The North won and democracy prevailed, but the idea of oligarchy survived and has been persistent throughout American history.

This is what the Republican party now represents: Oligarchy.

Rule by the rich and ignoring "the consent of the governed."

The suppression of dissent, the oppression of minorities, and replacing the ballot box with the iron fist of a police state run of, by and for the wealthy few.

And they're pushing us there really hard and really fast:

A political network run by a group of right-wing billionaires has a larger budget and more employees than the entire Republican party.

A family of billionaire oligarchs from Australia crank democracy-hating propaganda into the American political bloodstream nearly every day on cable television and in print.

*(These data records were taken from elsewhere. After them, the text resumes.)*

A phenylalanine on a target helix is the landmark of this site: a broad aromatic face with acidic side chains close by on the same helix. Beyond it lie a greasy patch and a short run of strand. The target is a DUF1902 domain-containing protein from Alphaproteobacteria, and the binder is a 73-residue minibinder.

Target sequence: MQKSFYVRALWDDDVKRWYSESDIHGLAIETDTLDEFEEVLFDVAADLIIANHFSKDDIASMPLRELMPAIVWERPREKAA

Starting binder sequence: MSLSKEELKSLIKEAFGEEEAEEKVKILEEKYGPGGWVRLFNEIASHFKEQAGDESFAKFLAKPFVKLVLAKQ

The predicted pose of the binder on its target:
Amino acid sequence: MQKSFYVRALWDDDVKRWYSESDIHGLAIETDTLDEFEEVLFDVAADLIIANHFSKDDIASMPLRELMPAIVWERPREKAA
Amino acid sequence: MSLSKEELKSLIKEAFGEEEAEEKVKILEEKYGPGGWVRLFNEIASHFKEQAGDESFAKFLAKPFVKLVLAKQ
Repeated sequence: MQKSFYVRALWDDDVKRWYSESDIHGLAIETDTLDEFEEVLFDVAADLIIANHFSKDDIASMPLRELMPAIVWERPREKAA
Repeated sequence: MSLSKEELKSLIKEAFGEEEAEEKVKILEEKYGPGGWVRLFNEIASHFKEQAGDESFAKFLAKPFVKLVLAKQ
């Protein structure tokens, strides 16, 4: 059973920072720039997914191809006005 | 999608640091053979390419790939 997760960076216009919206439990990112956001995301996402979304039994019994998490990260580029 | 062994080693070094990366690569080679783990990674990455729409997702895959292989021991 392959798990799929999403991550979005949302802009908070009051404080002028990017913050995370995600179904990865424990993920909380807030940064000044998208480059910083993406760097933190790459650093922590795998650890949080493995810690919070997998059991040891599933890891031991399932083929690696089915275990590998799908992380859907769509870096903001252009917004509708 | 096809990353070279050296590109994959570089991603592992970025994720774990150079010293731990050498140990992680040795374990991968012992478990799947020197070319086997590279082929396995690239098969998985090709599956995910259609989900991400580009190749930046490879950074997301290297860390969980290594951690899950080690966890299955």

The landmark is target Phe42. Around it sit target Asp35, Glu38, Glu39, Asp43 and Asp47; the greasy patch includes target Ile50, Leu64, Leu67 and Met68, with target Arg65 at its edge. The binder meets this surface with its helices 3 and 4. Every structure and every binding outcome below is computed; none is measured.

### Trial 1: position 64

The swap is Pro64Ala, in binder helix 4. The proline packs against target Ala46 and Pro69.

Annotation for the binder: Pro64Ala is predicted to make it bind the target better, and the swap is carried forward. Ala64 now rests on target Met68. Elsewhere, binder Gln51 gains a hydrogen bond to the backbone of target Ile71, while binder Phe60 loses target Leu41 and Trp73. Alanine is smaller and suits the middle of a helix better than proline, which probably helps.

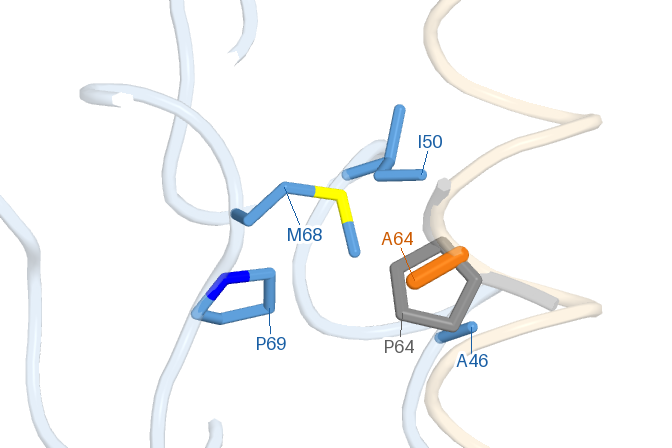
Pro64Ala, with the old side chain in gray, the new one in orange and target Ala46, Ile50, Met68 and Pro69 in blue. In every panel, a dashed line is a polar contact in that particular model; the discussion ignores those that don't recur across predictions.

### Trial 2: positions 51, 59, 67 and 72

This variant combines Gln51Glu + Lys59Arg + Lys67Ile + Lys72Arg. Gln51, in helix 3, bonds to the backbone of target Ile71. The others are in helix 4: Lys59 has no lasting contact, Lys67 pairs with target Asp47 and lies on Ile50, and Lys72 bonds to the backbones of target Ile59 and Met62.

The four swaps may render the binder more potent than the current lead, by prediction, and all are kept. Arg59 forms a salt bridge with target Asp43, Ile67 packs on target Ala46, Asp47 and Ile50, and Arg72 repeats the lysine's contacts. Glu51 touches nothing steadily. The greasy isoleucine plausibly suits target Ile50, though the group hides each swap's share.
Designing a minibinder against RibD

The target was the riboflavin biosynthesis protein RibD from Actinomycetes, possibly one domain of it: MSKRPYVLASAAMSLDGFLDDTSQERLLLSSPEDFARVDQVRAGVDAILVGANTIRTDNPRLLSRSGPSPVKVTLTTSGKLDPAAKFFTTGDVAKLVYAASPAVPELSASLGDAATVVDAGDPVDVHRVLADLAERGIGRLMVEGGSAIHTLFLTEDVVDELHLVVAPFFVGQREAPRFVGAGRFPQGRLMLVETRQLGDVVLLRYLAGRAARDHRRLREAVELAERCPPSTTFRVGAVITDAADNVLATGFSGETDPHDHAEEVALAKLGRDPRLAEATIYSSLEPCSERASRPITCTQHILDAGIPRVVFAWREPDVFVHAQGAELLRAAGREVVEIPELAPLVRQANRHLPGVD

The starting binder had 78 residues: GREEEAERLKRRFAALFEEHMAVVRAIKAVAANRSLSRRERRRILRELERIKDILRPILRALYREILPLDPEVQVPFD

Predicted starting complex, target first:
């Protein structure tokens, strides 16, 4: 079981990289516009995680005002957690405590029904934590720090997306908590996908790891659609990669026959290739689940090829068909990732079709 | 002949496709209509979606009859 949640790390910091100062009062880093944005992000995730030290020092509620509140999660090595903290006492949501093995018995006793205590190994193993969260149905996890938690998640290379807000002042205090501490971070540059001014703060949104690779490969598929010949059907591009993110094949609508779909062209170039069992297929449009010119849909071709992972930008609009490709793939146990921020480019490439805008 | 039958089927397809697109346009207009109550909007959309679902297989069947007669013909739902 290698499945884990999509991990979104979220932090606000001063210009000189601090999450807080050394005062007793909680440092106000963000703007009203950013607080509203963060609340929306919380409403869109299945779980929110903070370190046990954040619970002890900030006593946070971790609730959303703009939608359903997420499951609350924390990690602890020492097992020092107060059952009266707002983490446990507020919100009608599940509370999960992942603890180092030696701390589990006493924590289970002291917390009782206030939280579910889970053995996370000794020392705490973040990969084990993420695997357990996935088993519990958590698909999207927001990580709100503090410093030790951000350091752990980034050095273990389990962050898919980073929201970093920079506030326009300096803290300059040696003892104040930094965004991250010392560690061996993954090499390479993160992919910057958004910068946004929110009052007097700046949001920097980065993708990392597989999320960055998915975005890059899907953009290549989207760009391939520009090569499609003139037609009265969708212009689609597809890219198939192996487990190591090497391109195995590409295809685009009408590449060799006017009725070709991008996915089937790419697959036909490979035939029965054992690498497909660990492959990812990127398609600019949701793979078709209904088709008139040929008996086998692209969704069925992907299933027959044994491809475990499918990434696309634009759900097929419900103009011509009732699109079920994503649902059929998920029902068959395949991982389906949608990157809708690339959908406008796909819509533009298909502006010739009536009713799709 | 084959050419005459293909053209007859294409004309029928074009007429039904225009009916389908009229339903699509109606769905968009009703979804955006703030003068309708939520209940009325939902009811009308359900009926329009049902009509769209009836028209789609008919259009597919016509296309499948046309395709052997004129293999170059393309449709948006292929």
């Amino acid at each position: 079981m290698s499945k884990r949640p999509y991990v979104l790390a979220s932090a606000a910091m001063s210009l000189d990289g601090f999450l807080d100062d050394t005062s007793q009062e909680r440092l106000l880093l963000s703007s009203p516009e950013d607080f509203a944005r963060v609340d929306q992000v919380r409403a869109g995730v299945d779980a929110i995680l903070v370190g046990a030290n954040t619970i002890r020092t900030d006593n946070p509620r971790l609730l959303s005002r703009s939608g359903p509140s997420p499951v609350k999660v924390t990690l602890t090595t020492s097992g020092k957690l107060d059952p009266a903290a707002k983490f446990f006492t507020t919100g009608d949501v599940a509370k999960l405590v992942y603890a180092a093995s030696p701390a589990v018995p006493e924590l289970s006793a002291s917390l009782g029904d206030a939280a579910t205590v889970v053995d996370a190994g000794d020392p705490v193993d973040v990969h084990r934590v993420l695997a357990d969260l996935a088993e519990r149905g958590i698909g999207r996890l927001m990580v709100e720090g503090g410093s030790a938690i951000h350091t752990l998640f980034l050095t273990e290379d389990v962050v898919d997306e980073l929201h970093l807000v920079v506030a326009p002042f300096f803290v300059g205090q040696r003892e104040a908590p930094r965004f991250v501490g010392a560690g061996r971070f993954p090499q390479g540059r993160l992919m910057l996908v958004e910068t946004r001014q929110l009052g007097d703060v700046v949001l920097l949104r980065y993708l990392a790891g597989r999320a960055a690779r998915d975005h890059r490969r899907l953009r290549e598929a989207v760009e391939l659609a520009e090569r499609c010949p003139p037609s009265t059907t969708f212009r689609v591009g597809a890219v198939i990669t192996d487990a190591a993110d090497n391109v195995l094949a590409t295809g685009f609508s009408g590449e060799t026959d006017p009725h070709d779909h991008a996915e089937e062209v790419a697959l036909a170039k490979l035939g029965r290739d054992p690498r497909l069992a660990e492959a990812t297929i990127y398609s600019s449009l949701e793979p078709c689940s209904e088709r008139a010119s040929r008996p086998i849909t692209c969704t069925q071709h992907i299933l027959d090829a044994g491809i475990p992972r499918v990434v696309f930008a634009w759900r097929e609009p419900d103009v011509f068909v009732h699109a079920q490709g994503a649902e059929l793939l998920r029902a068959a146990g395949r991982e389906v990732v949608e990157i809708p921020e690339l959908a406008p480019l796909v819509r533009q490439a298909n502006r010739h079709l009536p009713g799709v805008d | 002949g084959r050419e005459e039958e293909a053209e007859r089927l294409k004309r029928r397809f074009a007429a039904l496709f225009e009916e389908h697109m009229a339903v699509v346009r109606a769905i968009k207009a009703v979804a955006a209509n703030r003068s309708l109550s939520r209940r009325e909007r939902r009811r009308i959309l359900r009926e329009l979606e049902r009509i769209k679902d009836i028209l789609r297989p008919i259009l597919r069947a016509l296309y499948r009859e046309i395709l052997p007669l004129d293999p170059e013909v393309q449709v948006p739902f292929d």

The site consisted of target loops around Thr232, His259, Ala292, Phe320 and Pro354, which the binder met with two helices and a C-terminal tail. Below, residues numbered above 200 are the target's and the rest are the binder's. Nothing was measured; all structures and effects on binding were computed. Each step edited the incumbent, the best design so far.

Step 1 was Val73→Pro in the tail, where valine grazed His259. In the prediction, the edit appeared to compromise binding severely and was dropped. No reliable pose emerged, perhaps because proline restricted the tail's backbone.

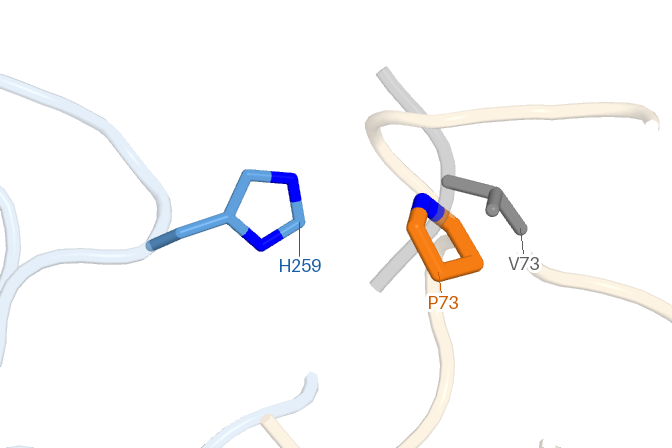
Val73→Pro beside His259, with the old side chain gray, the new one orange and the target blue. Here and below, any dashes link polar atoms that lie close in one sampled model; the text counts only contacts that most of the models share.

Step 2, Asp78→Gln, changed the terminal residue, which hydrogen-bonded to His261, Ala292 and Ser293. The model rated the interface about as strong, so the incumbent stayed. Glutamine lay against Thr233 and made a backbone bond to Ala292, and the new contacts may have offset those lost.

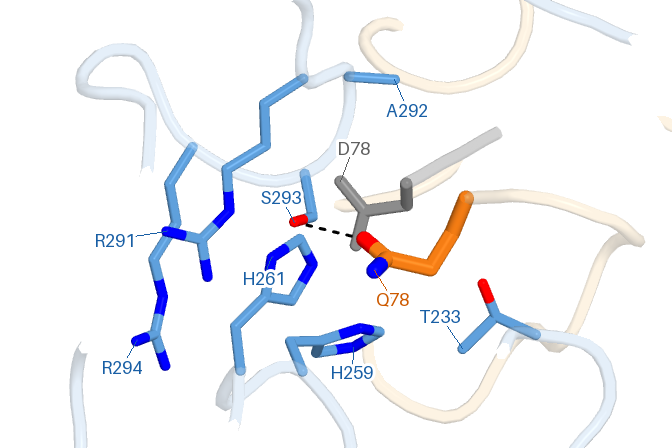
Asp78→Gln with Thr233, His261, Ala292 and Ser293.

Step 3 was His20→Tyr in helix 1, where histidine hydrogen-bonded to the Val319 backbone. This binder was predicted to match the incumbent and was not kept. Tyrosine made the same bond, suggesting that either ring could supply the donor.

Voices openly denigrating democracy and promoting hate and intolerance — the hallmarks of oligarchy — are on local radio and television in every American city every single day, and dominate the Internet.

The single largest source of threats and murders by terrorists in America are today committed by white-supremacist right-wingers who hate and fear the idea of a pluralistic, democratic society.

Tragically, for the third time in our history, Americans who believe in democracy find themselves again having to defend themselves against Americans who don't.

Several of these hard-right groups have openly declared their intention to start a second American Civil War.

They say they want to see Americans killing each other in the name of white supremacy and rule by the rich, and some have followed their suggestion.

They declare their loyalty to a white-supremacist real estate oligarch from New York, get their news from Australian and Ukrainian oligarchs, and have embraced an ideology championed by Germans in the 1930s.

They even adorn themselves in red and wear funny hats like the British loyalists did in revolutionary times.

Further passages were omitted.